A Tactical Equilibrium
What Busan accomplishes, ultimately, is the establishment of a tactical equilibrium. Both leaders face domestic audiences that reward visible toughness while punishing economic pain. The arrangement allows each to claim success without surrendering core positions. For Trump, it demonstrates deal-making prowess while maintaining pressure through elevated tariffs. For Xi, it provides economic relief while preserving claims of sovereignty over trade policy and resource management.
The accord will endure as long as mutual vulnerability does. Should American rare earth alternatives mature faster than anticipated, or Chinese growth stabilize independent of U.S. agricultural imports, the incentives collapse. Should either leader face domestic political pressure requiring escalation, the framework dissolves. The next twelve months will test whether this balance can hold, or whether Busan represents merely an intermission in a longer confrontation.

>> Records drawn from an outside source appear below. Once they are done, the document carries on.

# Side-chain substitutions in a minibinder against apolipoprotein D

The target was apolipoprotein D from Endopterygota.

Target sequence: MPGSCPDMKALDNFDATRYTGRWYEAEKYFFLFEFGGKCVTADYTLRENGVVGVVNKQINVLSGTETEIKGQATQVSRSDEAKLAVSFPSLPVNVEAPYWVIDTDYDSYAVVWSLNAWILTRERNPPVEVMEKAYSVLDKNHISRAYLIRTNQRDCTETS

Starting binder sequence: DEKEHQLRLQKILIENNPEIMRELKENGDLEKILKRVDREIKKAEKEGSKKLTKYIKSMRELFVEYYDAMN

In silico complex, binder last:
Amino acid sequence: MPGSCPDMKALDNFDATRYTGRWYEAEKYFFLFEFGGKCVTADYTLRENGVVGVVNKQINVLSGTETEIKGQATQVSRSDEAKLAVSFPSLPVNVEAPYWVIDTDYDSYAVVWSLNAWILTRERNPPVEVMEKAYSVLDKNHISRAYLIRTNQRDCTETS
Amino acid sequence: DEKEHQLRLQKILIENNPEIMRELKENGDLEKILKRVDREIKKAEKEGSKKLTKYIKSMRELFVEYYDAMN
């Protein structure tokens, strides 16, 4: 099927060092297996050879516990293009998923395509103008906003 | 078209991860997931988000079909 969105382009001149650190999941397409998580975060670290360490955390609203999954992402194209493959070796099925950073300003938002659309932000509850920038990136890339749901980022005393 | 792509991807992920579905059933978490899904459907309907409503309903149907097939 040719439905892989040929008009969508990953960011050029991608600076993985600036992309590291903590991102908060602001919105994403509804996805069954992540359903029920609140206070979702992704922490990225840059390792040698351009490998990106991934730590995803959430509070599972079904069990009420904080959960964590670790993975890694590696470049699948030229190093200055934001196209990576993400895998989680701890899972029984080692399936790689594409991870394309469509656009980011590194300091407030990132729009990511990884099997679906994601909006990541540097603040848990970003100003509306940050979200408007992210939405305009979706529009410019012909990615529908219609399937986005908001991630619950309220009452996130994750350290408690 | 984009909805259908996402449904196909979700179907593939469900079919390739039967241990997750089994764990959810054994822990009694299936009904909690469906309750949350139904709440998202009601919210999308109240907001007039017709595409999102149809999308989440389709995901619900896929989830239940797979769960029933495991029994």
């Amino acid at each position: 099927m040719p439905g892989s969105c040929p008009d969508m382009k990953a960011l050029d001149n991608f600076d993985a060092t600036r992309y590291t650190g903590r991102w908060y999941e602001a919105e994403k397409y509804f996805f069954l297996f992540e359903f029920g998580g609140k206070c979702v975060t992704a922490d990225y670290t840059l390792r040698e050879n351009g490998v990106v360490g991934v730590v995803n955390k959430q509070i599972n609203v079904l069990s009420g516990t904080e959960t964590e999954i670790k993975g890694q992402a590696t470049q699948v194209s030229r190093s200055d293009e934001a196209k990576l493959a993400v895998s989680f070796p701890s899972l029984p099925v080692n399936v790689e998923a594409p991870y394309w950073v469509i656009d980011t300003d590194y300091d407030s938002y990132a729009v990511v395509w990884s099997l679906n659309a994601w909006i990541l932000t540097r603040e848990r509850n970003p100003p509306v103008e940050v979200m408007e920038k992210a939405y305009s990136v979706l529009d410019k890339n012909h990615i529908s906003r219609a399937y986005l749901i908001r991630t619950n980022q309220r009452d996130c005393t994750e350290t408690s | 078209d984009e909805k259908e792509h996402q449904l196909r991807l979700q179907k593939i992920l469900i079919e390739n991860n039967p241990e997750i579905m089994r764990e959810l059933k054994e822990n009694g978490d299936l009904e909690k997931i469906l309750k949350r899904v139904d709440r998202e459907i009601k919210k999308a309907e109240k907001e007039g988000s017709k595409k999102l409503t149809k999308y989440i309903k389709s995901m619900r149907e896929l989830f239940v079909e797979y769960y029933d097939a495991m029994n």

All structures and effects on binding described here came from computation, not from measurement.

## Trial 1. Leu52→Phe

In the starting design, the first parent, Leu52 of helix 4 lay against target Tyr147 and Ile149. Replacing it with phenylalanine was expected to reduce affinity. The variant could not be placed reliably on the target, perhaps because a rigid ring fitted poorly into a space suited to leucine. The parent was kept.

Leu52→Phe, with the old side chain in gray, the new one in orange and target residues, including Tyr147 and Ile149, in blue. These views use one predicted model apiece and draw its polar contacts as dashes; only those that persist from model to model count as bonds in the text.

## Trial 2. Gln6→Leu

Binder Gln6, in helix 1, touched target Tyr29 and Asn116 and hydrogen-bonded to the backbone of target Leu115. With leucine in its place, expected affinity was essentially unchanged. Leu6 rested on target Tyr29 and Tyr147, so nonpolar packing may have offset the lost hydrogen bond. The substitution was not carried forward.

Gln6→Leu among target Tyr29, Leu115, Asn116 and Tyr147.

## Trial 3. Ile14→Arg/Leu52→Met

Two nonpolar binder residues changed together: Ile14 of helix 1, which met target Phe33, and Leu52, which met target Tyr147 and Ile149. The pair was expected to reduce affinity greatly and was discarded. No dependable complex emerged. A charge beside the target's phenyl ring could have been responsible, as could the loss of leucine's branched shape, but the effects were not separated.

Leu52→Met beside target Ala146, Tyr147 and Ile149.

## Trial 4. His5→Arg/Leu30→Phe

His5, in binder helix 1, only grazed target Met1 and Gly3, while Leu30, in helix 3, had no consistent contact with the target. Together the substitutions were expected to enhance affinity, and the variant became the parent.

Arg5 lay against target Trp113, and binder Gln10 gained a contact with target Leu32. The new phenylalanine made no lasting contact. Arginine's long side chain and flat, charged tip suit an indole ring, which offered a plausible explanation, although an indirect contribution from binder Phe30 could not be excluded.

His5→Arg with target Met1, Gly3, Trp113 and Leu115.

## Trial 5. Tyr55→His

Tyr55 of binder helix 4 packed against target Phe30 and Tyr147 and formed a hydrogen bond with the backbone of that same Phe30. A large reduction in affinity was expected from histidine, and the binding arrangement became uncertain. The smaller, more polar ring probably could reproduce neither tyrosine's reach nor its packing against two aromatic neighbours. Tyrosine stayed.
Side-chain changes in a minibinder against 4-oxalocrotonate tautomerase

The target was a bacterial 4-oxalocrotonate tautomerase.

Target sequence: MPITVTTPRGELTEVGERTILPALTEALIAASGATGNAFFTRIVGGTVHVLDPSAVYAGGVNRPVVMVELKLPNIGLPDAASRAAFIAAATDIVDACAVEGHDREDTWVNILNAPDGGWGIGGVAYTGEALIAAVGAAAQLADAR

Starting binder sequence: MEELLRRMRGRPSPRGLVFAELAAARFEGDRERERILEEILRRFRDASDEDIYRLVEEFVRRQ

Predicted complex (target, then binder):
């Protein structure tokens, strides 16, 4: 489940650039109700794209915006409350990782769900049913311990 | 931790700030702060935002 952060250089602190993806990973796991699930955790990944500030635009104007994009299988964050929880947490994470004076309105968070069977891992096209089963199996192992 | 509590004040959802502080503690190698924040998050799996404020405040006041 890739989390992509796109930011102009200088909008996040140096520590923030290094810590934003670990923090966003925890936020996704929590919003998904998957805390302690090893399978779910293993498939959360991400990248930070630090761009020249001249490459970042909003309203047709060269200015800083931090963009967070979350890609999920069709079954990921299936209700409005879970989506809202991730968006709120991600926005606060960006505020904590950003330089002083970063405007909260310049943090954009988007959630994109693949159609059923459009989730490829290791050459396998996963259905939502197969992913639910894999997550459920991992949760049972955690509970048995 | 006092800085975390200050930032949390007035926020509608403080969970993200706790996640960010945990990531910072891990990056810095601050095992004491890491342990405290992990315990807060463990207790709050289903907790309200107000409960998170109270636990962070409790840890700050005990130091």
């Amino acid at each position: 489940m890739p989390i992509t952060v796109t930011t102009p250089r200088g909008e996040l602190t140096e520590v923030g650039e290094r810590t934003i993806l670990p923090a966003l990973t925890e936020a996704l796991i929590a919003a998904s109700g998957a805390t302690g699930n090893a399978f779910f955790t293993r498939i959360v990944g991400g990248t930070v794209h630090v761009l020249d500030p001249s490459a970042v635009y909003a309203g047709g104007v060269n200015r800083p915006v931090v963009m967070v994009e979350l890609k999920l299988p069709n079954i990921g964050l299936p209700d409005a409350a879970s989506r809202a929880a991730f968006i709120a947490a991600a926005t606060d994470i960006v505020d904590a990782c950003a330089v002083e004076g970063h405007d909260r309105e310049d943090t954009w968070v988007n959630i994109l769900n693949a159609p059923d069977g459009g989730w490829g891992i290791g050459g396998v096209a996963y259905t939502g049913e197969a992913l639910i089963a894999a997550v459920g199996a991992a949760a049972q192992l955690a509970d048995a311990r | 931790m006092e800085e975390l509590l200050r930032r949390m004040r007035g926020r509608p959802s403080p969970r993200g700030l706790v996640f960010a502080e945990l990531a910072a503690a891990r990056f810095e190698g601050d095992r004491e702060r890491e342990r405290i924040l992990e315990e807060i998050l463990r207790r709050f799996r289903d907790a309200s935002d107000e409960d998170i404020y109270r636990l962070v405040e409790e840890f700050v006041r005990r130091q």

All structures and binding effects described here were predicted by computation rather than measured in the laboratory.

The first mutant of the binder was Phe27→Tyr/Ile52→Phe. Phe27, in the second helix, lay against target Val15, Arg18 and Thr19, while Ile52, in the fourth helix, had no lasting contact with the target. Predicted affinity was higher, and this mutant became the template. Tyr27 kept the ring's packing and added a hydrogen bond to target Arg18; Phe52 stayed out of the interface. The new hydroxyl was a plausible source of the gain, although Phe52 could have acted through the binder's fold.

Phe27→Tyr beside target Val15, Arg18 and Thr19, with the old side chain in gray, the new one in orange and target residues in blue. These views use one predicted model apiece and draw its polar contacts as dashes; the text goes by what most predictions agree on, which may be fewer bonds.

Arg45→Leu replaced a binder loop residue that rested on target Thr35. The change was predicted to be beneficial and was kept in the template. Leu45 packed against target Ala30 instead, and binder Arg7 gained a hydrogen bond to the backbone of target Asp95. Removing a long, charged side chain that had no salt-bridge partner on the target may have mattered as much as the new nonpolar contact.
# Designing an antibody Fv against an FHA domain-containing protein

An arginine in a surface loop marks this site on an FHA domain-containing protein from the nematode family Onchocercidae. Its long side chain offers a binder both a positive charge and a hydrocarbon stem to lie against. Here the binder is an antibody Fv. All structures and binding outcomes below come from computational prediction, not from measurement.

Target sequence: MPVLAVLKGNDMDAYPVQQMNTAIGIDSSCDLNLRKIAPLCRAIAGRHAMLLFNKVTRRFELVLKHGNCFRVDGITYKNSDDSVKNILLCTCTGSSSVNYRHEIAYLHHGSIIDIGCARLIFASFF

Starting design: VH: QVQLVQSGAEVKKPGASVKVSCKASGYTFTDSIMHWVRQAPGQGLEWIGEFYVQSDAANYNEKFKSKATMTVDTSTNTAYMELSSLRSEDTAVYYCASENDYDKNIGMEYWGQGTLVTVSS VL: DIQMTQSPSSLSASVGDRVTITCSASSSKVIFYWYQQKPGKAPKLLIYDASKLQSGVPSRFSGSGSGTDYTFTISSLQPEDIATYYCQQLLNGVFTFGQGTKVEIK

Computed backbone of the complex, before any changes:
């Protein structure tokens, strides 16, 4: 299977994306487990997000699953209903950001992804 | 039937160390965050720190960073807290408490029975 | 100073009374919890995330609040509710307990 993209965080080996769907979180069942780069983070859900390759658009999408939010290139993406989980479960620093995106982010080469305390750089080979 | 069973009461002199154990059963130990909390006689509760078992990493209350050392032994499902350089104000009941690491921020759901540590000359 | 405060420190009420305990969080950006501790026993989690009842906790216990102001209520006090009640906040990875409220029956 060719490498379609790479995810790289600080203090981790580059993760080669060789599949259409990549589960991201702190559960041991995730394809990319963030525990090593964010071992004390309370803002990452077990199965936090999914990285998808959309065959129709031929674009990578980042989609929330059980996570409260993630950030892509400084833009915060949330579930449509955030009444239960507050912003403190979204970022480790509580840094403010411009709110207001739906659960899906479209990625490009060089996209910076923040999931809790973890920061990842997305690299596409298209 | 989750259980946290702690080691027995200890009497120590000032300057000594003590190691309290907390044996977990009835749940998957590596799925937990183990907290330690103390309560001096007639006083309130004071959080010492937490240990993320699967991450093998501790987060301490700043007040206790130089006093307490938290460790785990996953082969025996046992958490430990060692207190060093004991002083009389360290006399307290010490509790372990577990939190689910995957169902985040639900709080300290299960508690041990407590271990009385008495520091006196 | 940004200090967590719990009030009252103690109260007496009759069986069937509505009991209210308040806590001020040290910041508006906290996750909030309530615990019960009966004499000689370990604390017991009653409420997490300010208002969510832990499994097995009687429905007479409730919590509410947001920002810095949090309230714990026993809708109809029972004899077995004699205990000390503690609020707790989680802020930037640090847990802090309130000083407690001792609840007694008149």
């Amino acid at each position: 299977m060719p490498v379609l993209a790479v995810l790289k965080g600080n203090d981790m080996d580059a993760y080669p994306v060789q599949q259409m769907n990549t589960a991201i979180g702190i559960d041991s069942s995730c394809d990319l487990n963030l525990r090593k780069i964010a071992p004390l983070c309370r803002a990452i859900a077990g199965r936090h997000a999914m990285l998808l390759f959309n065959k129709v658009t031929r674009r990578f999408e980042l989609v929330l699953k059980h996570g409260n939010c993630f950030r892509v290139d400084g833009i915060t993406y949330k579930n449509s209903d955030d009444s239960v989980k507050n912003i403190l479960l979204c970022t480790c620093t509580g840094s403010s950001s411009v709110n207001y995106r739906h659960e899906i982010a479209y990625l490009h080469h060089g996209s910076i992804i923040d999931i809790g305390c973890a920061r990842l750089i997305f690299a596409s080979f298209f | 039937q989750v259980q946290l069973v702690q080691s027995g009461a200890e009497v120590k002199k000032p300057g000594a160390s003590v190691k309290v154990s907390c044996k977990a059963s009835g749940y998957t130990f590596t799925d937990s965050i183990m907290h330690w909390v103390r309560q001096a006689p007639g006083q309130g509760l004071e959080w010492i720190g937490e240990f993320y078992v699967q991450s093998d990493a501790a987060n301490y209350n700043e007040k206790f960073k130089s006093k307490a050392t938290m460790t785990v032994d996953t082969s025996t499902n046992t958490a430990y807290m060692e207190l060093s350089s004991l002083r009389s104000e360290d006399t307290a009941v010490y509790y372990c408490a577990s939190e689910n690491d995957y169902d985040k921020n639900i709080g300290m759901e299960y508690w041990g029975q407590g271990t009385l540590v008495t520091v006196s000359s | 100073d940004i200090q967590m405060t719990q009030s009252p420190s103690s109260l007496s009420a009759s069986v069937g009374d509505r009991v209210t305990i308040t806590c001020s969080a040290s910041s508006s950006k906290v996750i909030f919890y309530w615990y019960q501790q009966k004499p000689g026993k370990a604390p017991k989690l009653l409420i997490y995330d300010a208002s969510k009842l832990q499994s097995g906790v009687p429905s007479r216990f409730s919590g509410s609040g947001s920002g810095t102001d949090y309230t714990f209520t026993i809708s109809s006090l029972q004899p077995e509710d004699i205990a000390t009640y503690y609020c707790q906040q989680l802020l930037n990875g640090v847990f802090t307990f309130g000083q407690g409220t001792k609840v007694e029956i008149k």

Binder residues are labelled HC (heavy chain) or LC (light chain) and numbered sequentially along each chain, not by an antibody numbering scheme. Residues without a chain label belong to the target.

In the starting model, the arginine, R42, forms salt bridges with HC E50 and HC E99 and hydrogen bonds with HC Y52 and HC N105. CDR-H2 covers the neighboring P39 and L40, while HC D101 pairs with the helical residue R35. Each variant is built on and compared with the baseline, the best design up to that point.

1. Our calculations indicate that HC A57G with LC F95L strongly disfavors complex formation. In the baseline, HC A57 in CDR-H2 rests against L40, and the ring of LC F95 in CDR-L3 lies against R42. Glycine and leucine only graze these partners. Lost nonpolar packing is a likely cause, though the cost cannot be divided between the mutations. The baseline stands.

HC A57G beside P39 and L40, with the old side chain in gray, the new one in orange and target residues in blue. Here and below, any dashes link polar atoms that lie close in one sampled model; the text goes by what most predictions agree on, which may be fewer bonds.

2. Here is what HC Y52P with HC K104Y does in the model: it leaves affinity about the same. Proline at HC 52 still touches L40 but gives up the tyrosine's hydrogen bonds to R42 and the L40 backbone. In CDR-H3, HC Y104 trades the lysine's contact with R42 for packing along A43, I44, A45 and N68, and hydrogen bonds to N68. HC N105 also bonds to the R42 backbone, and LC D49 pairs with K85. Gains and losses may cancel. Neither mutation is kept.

Markets and policymakers will watch the implementation closely. The architecture of global trade increasingly depends not on rules-based multilateralism but on bilateral negotiations conducted under the shadow of strategic rivalry. Busan offers a template: narrow agreements on specific issues, time-limited commitments, enforcement through mutual leverage. It is pragmatic, transactional, and deeply contingent. Whether it constitutes progress depends on what one hoped to achieve. As a mechanism for avoiding immediate crisis, it succeeds. As a foundation for lasting stability, it remains unproven.